Saved data entries:

____

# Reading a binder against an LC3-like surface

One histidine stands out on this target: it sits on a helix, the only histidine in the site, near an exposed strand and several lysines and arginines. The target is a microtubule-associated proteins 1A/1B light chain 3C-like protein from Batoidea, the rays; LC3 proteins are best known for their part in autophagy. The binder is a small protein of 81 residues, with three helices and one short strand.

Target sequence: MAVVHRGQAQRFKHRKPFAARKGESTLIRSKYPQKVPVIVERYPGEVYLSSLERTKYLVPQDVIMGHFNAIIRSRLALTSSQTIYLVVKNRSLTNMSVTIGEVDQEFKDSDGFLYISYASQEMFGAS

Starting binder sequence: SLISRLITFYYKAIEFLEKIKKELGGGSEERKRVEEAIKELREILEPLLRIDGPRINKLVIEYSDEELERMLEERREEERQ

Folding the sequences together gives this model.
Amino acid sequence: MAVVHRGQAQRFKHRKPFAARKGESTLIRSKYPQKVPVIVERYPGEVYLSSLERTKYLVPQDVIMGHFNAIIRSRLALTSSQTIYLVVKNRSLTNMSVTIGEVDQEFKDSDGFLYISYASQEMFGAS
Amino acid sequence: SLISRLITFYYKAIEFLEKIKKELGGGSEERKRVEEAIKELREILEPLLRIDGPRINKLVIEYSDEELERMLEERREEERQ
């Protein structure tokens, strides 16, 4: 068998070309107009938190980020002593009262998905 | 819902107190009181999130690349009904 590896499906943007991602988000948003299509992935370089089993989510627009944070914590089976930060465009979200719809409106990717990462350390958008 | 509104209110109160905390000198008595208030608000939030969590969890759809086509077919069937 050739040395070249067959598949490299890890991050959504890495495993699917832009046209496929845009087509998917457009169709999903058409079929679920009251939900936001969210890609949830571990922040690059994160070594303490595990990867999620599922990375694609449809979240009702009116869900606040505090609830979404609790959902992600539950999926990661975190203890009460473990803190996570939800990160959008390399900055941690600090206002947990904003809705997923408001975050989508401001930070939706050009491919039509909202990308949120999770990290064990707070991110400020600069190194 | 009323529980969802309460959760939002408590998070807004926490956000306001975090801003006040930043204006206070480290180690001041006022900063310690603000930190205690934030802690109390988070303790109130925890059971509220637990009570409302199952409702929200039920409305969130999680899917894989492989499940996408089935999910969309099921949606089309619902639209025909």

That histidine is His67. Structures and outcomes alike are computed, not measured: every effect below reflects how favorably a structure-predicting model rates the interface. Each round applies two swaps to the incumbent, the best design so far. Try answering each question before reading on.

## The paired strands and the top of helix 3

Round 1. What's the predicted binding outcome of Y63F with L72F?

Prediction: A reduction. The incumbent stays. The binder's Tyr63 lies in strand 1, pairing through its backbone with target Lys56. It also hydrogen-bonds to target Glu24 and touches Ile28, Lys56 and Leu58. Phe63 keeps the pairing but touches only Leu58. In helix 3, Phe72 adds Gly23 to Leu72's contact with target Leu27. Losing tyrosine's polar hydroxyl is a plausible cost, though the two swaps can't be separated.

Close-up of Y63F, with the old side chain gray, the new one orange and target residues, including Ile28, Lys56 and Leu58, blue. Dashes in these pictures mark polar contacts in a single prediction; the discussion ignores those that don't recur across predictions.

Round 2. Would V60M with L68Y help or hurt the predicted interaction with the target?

____

* Exercise goal *
Write out the lines above, starting at the line that contains "Close-up of Y63F, with" and ending with the final line, and nothing else; copy them exactly.

* Exercise response *
Close-up of Y63F, with the old side chain gray, the new one orange and target residues, including Ile28, Lys56 and Leu58, blue. Dashes in these pictures mark polar contacts in a single prediction; the discussion ignores those that don't recur across predictions.

Round 2. Would V60M with L68Y help or hurt the predicted interaction with the target?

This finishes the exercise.